The answer must consist of every line from the data that holds the string "Leucine".
--- Source data ---
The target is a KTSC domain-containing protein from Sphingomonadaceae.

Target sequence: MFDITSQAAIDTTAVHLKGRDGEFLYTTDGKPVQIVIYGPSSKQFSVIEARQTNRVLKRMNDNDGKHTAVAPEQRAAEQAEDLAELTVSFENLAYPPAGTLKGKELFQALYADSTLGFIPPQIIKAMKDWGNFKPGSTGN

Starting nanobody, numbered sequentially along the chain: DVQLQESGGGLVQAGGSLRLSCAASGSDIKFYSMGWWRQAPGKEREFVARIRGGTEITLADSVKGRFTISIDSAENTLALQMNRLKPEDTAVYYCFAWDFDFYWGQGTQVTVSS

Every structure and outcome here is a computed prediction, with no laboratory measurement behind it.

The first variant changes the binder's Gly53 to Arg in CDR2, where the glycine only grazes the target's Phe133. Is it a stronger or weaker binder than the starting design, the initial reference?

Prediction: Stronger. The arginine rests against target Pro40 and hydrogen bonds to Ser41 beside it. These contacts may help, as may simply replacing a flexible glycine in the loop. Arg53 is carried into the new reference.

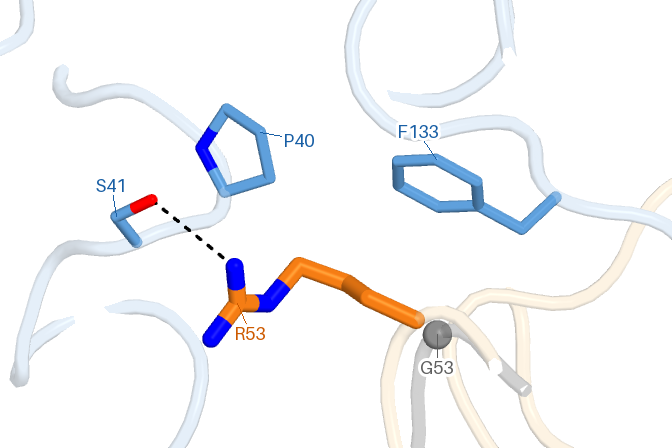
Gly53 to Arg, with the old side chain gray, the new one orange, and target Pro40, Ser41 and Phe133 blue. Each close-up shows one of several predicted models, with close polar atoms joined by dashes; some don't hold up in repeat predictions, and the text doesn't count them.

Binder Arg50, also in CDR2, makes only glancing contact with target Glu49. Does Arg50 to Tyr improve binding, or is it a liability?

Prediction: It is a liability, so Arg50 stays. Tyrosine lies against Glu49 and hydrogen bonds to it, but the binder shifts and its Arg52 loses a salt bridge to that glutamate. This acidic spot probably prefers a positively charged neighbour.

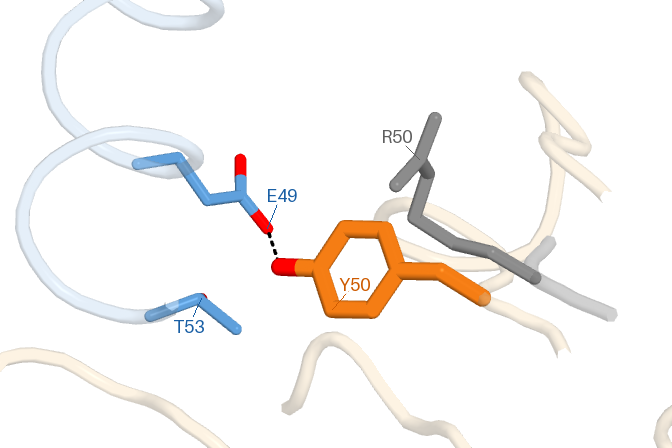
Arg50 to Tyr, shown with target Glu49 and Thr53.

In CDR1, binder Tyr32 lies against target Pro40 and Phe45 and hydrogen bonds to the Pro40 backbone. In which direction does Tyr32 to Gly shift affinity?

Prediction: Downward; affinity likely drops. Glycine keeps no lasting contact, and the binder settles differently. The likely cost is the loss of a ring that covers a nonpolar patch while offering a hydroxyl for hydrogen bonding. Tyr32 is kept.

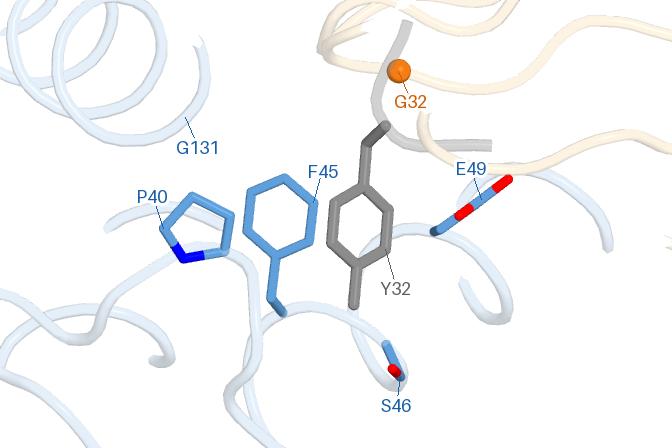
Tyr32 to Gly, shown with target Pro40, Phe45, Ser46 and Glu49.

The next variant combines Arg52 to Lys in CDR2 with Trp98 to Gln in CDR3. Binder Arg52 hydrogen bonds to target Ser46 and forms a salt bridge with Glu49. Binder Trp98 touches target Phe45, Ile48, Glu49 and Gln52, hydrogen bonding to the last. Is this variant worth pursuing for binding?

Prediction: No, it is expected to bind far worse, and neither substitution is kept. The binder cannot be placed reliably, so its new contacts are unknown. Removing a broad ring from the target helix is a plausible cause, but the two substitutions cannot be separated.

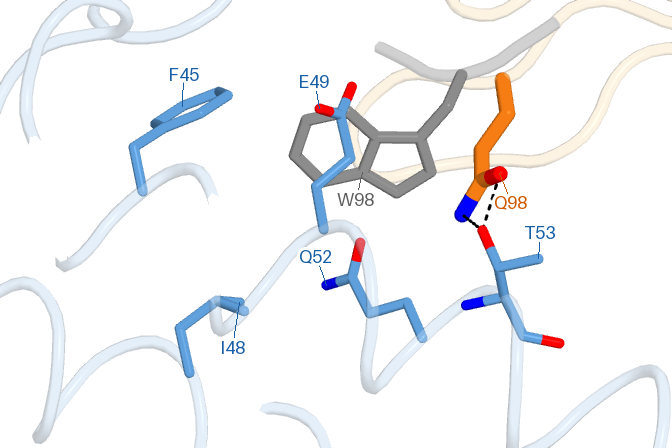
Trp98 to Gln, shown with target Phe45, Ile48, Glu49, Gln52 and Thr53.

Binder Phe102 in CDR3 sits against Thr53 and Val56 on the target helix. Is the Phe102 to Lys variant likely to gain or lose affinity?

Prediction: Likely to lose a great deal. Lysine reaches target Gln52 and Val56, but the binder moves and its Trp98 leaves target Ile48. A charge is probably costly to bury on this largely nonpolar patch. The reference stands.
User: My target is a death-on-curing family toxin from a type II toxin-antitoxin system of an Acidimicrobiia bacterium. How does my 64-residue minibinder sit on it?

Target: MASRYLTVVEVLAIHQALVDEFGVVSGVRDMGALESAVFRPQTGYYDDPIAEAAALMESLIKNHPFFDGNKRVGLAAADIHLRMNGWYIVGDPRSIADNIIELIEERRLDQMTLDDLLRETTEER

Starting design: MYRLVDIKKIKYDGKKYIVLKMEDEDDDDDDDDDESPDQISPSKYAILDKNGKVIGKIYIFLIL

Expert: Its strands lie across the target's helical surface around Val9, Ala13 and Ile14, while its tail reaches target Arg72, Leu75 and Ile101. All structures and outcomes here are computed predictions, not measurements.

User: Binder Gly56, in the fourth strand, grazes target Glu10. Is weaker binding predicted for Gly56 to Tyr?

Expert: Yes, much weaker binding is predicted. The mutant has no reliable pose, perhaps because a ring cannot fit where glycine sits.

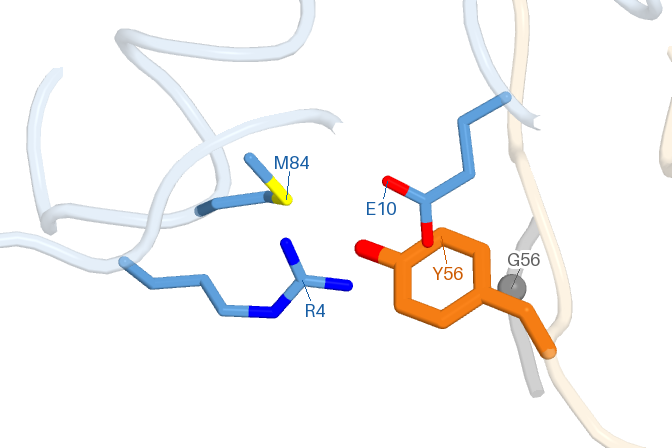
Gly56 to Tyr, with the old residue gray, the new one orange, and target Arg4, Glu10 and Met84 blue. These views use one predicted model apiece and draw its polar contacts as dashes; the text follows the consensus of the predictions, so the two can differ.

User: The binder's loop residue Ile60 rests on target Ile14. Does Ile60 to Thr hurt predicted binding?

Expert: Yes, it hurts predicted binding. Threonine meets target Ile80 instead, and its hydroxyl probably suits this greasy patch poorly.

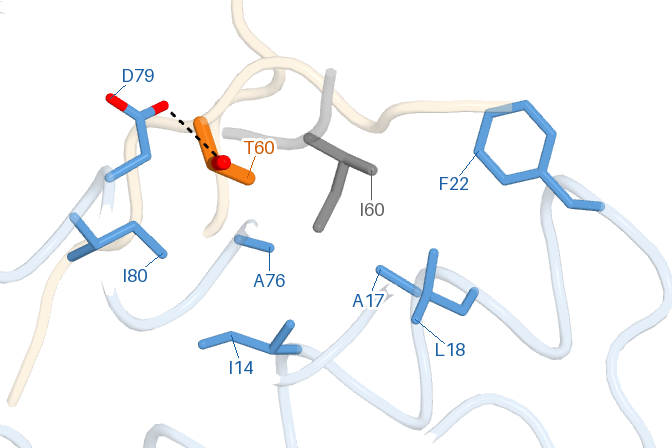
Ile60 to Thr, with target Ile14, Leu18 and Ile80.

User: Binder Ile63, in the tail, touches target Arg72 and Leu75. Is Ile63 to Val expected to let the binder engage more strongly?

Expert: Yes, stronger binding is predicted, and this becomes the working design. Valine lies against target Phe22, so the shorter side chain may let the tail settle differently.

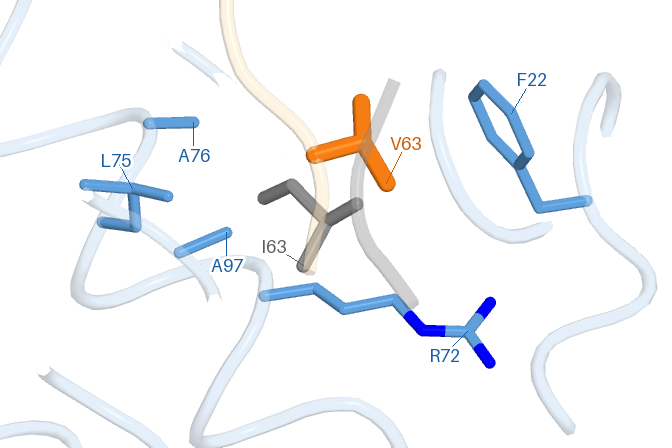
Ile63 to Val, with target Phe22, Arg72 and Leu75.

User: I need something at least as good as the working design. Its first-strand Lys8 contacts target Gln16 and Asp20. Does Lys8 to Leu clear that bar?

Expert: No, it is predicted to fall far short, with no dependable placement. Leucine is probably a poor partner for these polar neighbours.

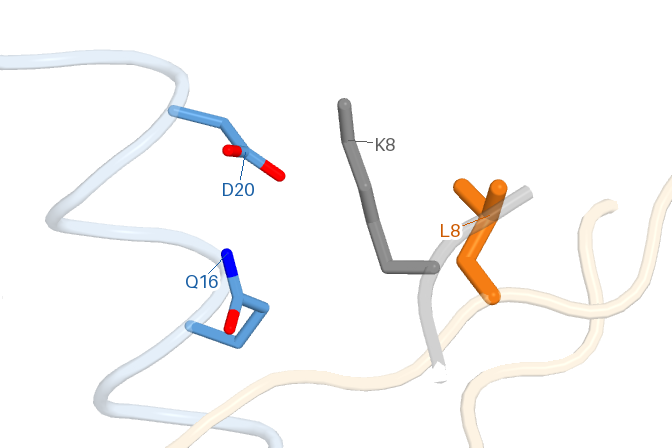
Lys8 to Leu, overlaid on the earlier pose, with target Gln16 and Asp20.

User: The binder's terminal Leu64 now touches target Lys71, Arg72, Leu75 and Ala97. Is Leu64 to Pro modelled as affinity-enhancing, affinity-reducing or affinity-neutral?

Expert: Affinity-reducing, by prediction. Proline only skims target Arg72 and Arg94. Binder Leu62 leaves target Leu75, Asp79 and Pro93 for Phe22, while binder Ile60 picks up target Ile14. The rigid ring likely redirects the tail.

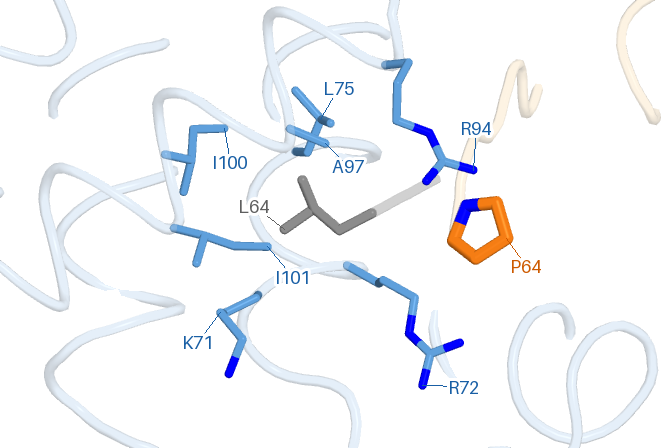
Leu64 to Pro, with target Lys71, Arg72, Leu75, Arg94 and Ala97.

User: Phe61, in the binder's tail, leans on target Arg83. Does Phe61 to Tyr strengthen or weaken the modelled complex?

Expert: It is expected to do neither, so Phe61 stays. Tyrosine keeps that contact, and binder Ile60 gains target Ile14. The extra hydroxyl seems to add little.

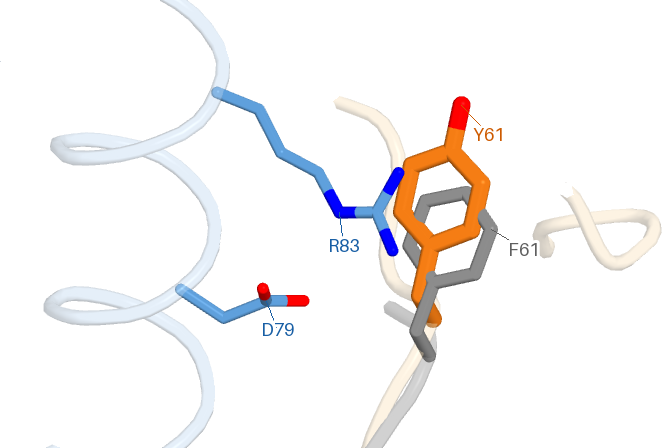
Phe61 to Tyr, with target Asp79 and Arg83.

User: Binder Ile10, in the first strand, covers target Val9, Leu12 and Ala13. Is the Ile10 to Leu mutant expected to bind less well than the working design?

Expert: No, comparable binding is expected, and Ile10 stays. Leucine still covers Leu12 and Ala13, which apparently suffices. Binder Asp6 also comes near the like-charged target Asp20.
---
(Response to the exercise):
Expert: No, it is predicted to fall far short, with no dependable placement. Leucine is probably a poor partner for these polar neighbours.
Expert: No, comparable binding is expected, and Ile10 stays. Leucine still covers Leu12 and Ala13, which apparently suffices. Binder Asp6 also comes near the like-charged target Asp20.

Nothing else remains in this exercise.